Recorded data
Start of Block

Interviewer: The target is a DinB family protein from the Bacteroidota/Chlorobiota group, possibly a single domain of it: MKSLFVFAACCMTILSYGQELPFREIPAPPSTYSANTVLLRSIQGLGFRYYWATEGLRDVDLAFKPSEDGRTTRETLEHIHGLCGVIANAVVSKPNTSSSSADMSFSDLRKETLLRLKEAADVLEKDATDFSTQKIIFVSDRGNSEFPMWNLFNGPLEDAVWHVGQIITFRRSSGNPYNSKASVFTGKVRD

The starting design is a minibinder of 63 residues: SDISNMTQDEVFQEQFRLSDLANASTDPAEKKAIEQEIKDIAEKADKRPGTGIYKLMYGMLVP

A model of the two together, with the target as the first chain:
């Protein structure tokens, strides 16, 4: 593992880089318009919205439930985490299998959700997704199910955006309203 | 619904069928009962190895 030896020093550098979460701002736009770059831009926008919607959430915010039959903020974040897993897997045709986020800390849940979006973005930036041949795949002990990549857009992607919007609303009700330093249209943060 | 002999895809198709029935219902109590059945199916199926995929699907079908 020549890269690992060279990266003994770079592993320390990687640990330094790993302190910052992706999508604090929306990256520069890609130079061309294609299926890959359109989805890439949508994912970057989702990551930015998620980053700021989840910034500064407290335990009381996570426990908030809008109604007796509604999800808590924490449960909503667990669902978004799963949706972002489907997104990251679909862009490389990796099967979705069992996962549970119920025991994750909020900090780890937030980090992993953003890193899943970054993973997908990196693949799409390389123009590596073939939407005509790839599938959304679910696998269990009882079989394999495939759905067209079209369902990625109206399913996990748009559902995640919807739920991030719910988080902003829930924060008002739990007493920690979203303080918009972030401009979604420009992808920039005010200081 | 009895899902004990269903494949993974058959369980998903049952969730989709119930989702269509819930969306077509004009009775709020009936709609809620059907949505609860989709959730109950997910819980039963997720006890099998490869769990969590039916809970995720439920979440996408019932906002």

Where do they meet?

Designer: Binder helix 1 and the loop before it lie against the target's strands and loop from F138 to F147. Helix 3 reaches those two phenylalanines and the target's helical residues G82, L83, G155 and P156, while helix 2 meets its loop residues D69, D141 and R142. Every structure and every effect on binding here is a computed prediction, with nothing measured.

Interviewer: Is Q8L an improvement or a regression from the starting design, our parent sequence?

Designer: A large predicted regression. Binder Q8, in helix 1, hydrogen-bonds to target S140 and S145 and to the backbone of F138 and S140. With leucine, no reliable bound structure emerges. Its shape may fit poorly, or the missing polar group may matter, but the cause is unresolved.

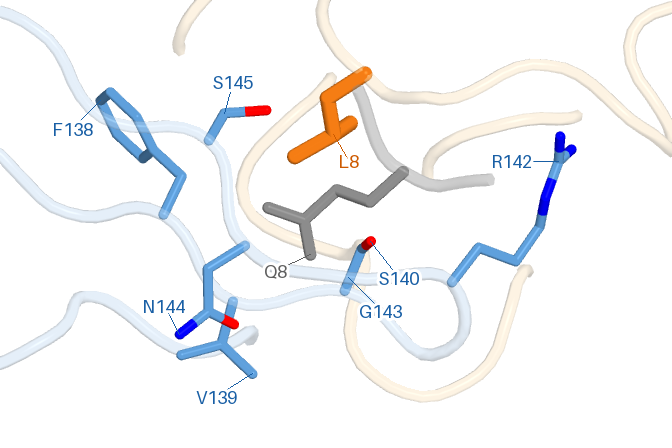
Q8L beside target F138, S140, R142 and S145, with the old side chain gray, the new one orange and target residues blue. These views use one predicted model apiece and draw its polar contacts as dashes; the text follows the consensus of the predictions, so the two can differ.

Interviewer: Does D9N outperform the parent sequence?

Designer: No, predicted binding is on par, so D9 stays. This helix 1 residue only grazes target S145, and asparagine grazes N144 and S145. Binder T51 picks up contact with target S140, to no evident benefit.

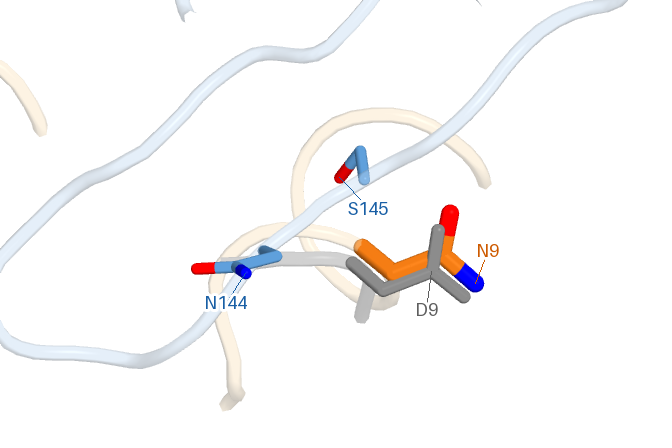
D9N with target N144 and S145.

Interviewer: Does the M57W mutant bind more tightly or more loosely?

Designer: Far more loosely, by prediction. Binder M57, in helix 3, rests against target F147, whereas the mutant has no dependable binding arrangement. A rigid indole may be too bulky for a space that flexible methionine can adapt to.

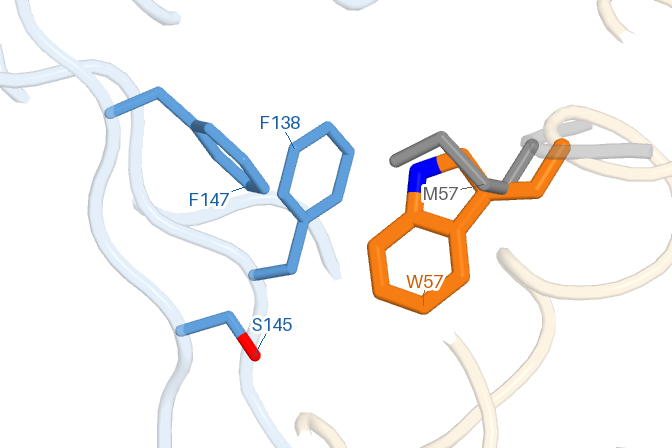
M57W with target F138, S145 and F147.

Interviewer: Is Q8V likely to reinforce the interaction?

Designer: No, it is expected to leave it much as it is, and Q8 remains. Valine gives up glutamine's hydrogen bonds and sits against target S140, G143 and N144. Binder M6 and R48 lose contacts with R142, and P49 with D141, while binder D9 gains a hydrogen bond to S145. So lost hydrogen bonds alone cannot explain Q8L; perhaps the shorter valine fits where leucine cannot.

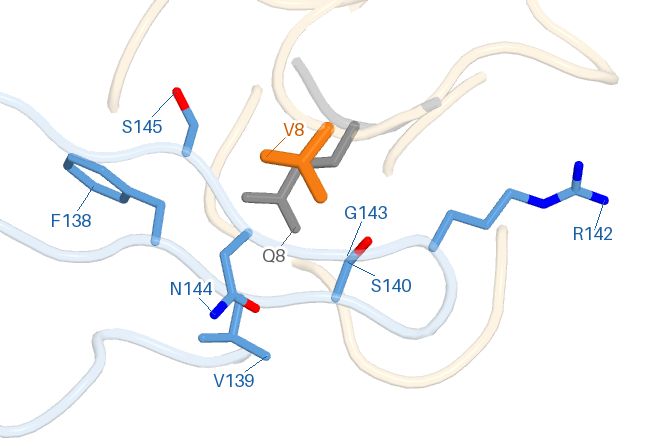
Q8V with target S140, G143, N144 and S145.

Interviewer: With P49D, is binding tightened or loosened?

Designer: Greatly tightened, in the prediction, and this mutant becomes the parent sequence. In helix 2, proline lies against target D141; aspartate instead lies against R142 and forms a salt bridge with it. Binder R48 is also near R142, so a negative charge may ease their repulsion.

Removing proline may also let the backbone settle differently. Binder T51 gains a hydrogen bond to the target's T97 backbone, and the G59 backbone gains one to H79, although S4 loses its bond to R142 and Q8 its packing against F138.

End of Block

**REQUIRED WORK**
Show each line in the data where the string "contacts" appears.

**EXPECTED ANSWER**
Q8L beside target F138, S140, R142 and S145, with the old side chain gray, the new one orange and target residues blue. These views use one predicted model apiece and draw its polar contacts as dashes; the text follows the consensus of the predictions, so the two can differ.
Designer: No, it is expected to leave it much as it is, and Q8 remains. Valine gives up glutamine's hydrogen bonds and sits against target S140, G143 and N144. Binder M6 and R48 lose contacts with R142, and P49 with D141, while binder D9 gains a hydrogen bond to S145. So lost hydrogen bonds alone cannot explain Q8L; perhaps the shorter valine fits where leucine cannot.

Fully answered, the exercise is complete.